** WORK ORDER **
Would you please state how many lines in the entries contain the word "residues"? Only the number should be given.

***** RECORDS FOR THIS EXERCISE

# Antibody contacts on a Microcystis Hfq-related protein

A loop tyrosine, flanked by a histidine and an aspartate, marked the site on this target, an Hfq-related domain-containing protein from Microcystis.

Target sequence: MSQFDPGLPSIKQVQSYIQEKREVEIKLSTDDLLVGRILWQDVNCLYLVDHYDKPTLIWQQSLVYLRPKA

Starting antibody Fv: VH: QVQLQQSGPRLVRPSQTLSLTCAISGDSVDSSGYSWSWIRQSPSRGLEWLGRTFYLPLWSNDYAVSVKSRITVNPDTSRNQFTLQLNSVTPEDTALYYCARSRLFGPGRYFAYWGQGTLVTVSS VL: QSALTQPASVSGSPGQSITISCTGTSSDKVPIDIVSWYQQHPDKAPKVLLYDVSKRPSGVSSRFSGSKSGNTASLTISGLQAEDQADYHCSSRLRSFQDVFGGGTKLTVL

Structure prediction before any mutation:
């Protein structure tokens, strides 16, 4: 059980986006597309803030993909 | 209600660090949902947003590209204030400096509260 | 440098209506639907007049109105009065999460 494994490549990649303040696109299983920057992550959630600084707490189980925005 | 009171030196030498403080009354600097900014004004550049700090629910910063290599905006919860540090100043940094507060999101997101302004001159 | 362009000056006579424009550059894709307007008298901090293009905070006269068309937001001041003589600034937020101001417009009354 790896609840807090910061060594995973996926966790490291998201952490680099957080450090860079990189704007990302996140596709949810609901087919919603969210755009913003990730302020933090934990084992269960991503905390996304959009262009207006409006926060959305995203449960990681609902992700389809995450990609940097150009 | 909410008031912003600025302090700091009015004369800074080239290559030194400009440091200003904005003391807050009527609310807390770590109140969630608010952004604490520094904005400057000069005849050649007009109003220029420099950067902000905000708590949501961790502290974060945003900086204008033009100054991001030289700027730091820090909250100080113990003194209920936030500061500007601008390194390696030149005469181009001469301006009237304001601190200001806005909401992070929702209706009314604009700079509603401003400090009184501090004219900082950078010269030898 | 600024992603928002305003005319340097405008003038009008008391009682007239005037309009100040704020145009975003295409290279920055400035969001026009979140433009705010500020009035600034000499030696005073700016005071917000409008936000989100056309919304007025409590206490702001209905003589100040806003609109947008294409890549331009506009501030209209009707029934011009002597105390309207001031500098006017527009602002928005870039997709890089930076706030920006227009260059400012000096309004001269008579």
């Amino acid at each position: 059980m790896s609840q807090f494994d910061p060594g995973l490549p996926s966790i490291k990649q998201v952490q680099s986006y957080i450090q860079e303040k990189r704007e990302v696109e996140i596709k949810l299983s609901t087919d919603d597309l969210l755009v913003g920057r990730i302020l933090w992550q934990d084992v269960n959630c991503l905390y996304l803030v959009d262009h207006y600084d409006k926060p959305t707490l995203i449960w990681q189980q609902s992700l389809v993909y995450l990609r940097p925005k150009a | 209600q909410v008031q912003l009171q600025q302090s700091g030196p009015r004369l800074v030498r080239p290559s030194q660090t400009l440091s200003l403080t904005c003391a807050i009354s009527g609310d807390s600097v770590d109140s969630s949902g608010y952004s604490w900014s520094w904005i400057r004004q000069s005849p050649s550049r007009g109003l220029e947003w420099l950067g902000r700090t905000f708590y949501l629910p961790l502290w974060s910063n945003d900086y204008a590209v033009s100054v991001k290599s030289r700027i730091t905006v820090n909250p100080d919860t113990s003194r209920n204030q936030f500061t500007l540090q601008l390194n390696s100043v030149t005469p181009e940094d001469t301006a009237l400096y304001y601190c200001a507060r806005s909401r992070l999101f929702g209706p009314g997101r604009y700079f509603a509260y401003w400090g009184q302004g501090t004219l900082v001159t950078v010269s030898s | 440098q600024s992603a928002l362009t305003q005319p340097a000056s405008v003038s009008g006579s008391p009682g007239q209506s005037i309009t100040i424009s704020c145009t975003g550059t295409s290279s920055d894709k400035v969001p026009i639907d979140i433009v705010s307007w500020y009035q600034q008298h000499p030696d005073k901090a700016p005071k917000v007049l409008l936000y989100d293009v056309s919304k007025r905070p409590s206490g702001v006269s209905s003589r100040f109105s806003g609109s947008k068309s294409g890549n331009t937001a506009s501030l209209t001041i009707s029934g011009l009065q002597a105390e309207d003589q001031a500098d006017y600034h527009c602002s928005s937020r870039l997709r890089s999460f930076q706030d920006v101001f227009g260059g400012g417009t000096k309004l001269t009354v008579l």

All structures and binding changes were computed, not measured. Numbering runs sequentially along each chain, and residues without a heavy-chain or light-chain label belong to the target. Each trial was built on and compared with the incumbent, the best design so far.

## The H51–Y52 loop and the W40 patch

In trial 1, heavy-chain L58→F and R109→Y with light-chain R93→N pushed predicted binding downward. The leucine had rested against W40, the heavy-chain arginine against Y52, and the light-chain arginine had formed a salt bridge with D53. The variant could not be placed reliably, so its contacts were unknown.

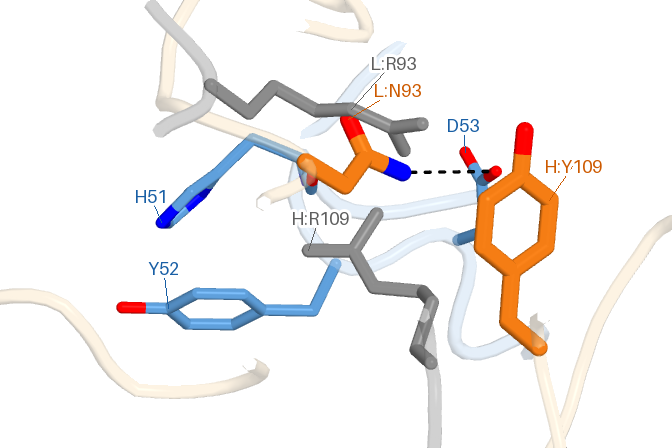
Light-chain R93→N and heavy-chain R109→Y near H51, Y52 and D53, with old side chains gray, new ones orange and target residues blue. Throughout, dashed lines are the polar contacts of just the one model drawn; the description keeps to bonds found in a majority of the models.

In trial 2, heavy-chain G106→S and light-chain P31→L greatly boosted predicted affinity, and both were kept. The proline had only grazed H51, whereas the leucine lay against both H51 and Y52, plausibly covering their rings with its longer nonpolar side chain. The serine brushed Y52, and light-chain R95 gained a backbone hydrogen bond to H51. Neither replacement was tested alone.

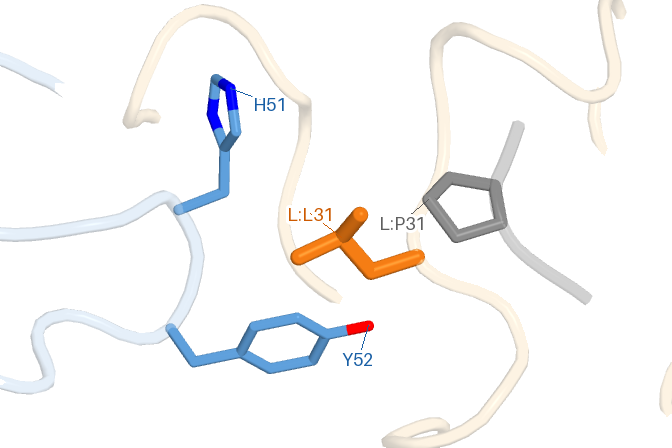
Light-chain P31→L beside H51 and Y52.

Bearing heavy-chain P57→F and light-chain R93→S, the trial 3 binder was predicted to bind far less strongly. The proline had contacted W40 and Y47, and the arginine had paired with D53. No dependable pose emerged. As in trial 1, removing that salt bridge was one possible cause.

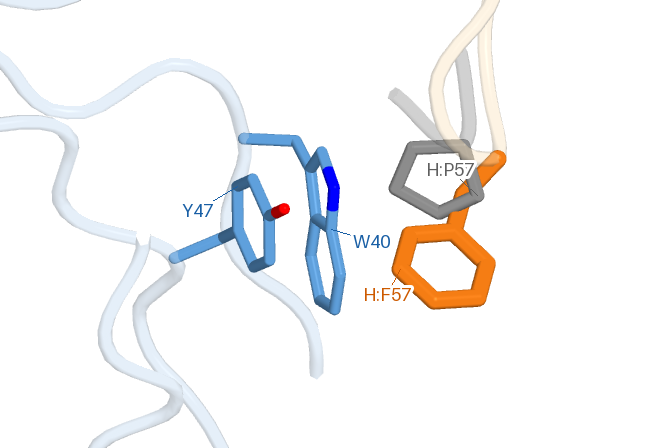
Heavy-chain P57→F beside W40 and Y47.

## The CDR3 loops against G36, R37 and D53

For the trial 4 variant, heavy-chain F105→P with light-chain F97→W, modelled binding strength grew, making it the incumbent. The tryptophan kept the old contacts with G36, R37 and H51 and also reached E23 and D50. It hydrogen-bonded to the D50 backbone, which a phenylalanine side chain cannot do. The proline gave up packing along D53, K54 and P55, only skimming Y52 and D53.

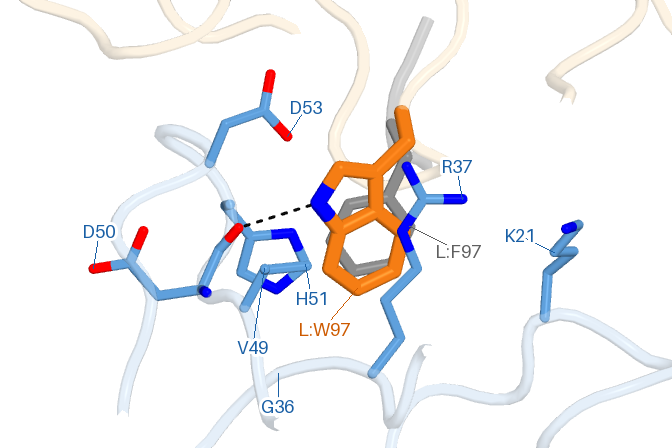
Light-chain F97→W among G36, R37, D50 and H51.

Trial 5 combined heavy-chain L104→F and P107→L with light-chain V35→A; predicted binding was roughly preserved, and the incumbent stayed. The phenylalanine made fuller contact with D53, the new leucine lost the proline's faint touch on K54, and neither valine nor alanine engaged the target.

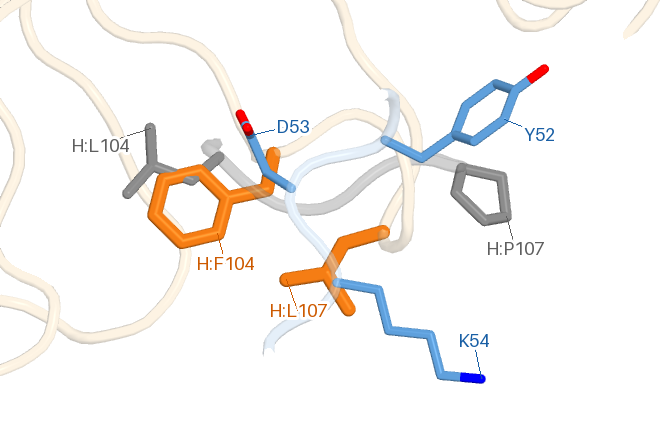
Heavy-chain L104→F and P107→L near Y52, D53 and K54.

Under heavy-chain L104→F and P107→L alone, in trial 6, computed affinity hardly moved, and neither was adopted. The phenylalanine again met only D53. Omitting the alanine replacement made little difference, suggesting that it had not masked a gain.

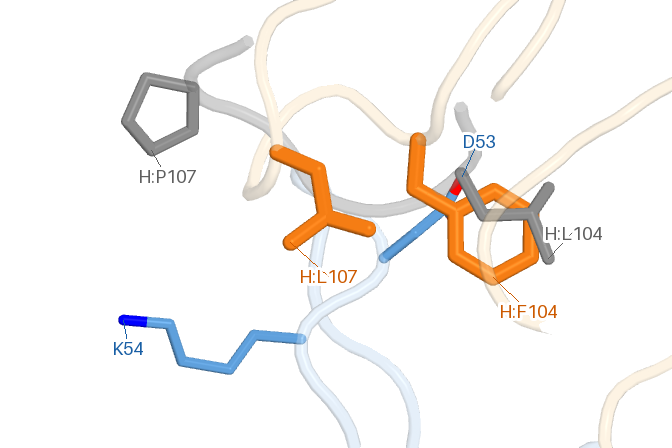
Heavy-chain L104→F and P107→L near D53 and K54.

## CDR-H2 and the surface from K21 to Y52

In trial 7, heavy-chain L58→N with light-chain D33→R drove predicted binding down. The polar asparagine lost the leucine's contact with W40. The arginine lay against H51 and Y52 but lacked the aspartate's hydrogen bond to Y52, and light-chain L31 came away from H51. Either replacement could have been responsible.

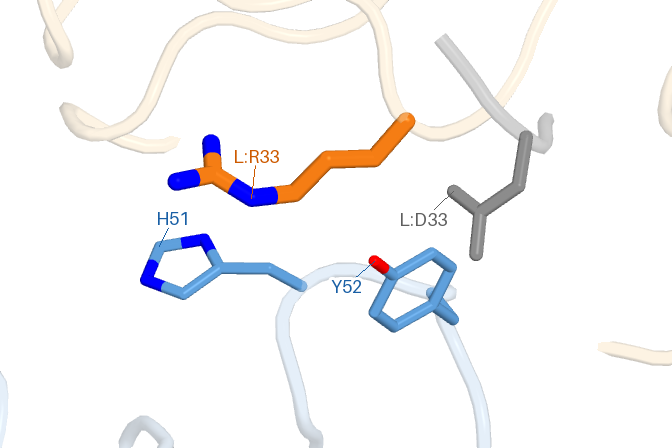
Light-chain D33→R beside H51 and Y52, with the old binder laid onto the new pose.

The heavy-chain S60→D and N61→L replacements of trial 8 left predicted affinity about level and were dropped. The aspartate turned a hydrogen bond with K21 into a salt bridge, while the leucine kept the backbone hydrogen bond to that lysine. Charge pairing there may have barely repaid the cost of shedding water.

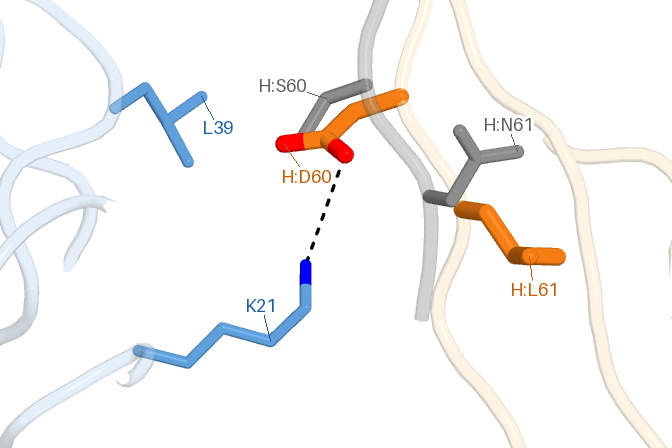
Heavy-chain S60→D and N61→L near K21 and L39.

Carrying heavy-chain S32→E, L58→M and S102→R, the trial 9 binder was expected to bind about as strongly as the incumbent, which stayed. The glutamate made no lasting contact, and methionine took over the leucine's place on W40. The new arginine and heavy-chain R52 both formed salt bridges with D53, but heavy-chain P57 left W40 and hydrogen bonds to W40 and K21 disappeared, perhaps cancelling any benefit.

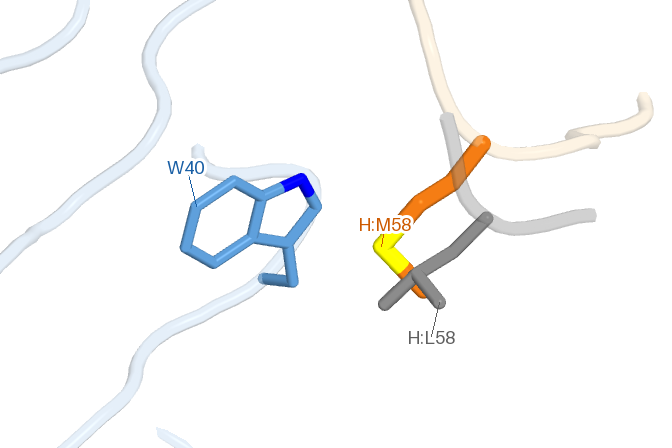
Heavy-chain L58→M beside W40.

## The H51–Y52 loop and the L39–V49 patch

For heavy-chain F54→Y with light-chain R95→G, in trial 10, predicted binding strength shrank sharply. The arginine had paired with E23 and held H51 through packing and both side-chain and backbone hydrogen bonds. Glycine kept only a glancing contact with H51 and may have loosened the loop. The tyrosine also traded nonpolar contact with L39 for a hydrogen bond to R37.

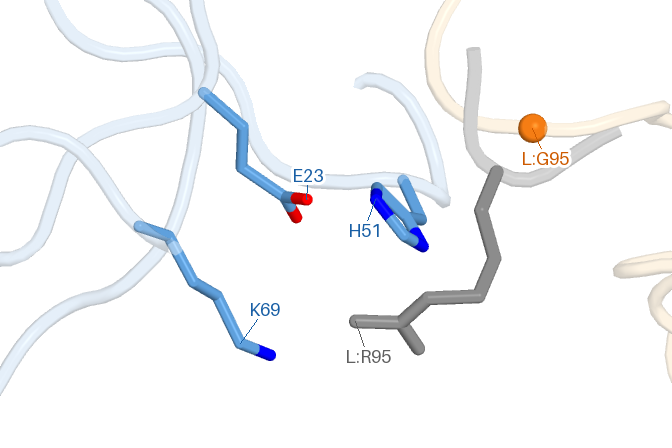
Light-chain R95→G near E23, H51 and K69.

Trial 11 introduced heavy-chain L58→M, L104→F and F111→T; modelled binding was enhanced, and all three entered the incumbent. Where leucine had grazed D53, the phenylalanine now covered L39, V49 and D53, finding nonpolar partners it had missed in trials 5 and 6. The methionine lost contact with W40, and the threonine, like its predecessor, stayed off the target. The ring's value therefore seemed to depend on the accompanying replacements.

**********

** FINISHED TASK **
2